Et, alors que le film le pointe, si de nombreux mouvements aujourd’hui demandent en fait des politiques socialistes mais ne le formulent pas ainsi, il faut expliquer d’où vient ce discrédit : comment des Mitterrand ou des Blair ont, en réalité, en se réclamant du socialisme, apposé un simple vernis de discours et de communication sur des politiques économiques qui étaient dictées par le néolibéralisme (désindustrialisation et financiarisation) tout en gérant les conséquences sociales de ces politiques, conduisant effectivement à une inflation de l’Etat-Providence contre lequel ensuite un Rosanvallon a beau jeu (et est bien peu malin) de dire qu’il ne marche plus, donnant du pain béni aux néolibéraux. Oui, les mouvements socialistes des 30 dernières années ont dévoyé le socialisme. Il faut le dire. D’autant qu’il semble bien que Hollande fasse de même alors qu’il avait (a encore ?) une occasion historique avec la crise financière de 2008 qui montrait bien que ce système est aberrant.

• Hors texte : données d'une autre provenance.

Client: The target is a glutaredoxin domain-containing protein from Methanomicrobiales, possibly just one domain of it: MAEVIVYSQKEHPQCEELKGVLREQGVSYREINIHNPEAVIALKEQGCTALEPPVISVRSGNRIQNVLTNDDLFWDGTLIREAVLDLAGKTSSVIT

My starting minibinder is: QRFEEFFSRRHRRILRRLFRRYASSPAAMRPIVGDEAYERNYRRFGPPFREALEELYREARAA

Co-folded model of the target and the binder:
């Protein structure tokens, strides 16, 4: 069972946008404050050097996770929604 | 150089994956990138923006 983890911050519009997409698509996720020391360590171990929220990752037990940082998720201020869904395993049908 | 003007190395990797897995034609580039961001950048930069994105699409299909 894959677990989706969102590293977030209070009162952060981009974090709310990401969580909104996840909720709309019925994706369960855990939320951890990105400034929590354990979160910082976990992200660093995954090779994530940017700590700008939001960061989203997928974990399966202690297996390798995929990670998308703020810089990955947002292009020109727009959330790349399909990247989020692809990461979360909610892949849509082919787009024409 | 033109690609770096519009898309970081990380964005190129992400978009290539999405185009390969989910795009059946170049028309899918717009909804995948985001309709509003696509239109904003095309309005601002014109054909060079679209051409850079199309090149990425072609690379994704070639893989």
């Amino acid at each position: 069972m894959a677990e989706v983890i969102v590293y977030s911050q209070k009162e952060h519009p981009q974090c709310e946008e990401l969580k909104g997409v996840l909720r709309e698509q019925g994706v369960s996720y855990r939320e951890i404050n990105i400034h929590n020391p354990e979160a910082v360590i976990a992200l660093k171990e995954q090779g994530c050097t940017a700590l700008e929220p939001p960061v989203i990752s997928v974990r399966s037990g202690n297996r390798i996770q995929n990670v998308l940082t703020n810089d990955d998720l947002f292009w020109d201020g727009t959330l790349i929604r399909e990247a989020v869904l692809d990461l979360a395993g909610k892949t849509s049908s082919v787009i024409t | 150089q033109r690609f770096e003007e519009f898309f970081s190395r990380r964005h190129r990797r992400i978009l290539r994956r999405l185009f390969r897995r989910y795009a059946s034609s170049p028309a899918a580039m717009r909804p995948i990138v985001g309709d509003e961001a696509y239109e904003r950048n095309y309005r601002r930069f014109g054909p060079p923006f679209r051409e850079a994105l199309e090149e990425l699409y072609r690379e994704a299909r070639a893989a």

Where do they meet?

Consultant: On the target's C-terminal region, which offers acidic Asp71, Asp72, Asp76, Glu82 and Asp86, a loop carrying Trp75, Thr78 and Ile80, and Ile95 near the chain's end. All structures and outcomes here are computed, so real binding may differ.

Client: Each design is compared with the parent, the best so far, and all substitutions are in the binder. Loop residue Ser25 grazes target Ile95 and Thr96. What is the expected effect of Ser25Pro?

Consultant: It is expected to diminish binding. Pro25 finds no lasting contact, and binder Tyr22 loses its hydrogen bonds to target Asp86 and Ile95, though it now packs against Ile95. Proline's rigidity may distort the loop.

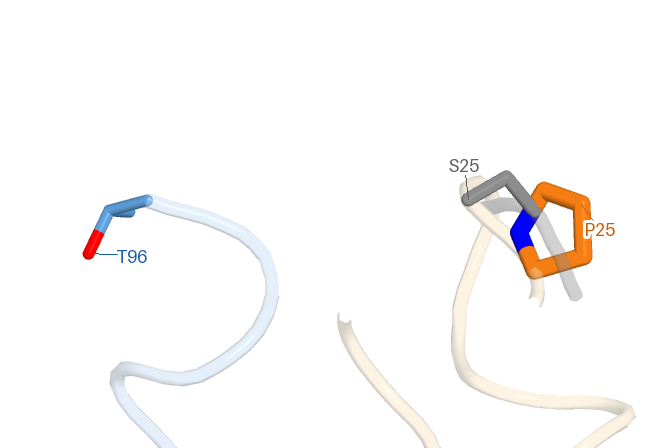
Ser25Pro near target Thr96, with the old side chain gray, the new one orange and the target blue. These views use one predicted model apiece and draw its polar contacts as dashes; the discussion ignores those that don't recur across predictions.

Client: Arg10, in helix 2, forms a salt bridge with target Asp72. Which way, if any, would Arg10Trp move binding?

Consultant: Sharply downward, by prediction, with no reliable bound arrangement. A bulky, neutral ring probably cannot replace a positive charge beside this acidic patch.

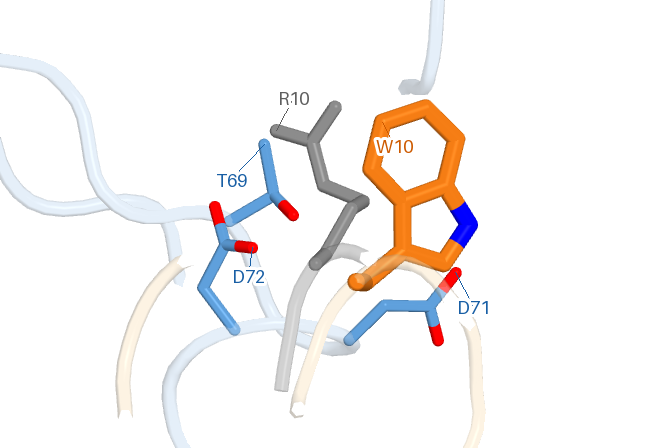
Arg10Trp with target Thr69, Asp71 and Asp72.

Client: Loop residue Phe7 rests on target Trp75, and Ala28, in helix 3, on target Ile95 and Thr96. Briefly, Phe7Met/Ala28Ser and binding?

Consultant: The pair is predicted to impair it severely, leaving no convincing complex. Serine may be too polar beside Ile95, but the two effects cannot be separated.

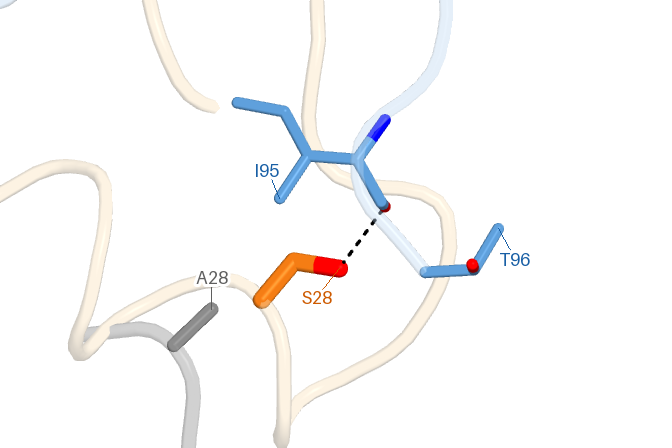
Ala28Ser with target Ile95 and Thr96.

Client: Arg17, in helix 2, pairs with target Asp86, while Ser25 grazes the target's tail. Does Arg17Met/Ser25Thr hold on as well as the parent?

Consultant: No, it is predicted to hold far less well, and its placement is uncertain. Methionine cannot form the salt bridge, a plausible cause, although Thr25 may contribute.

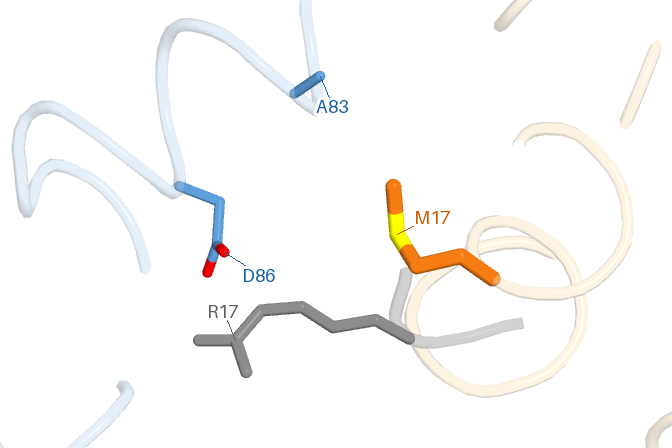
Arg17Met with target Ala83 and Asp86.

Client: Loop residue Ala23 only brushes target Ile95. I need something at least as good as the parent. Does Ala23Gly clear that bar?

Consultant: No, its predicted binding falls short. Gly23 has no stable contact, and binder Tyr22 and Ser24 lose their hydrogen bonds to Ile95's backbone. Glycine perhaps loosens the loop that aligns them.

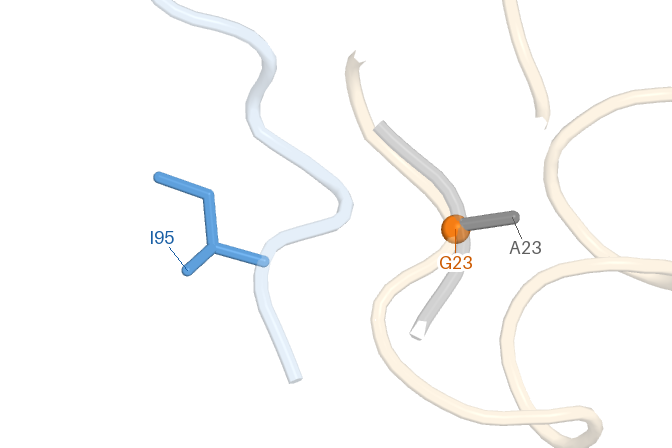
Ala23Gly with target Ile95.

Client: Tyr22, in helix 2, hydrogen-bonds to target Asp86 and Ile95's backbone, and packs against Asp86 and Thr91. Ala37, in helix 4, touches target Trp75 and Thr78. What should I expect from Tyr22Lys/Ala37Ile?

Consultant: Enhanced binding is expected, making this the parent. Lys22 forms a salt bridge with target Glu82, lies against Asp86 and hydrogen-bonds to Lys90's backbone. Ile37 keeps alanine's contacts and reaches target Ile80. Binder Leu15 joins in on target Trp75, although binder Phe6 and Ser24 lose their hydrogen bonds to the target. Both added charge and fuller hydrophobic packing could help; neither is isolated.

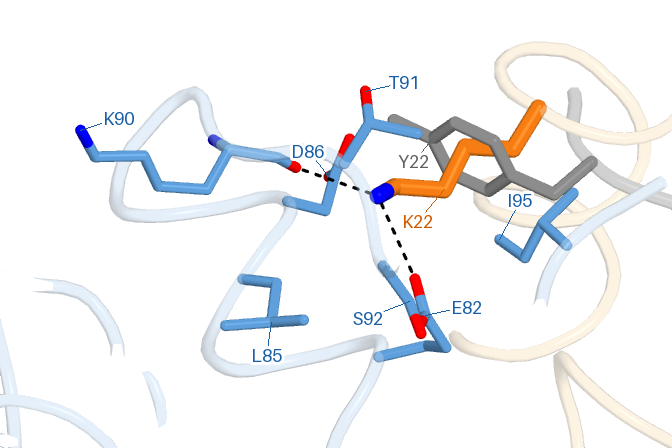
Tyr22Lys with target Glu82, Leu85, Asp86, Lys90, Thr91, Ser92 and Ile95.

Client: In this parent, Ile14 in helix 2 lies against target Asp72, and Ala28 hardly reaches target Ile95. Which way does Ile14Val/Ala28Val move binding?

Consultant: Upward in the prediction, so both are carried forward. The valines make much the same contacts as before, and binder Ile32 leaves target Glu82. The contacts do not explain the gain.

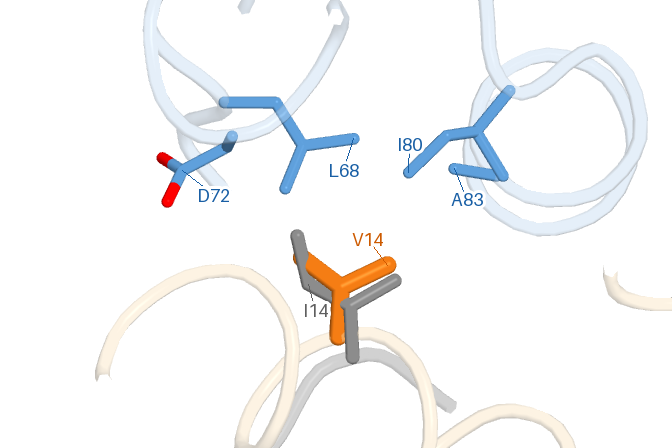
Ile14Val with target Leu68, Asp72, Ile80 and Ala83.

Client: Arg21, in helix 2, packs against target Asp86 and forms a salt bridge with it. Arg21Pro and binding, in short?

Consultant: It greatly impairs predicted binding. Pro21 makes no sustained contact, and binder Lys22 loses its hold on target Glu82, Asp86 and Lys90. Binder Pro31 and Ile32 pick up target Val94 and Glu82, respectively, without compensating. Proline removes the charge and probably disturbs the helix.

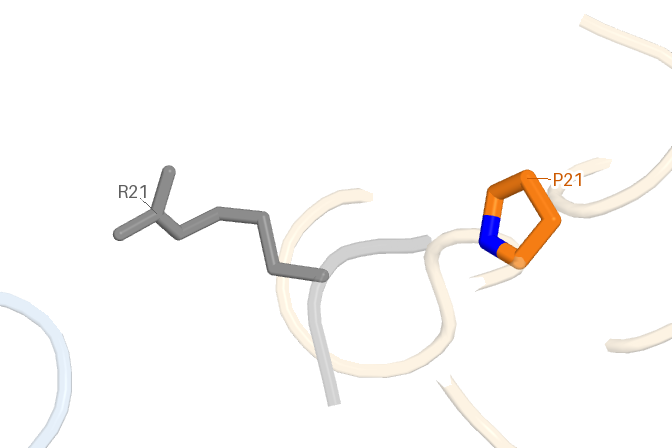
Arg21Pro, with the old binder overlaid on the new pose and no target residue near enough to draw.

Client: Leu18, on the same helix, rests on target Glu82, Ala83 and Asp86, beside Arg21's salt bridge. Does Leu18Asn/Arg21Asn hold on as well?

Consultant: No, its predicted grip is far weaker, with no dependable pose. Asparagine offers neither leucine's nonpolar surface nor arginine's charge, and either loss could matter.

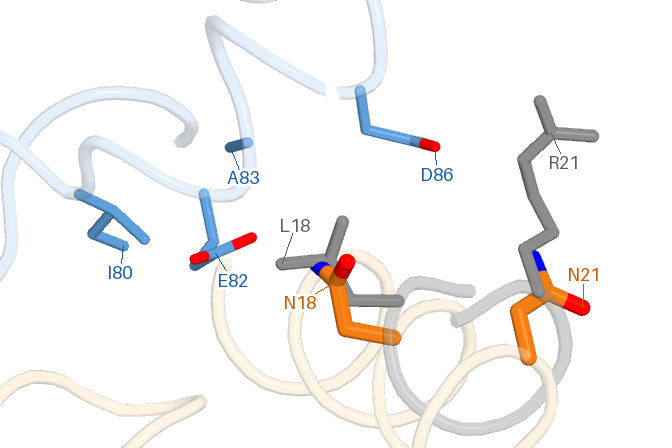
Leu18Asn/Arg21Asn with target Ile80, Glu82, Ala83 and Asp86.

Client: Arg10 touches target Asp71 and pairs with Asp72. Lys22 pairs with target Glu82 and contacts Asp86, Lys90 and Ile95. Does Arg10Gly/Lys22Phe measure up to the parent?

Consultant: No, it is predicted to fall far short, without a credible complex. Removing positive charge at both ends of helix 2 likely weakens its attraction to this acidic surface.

Car le socialisme ne doit plus avoir ce sens péjoratif, ringard, limite honteux.
Bon, je me suis un peu éloigné du propos du film. Quoique… Et c’est d’ailleurs le grand mérite de ce film et de Ken Loach, malgré ses oublis, malgré son manque de subtilité aussi parfois, malgré sa vision un peu rose ou par trop nostalgique, c’est de nourrir cette colère.
Car, effectivement, elle est saine.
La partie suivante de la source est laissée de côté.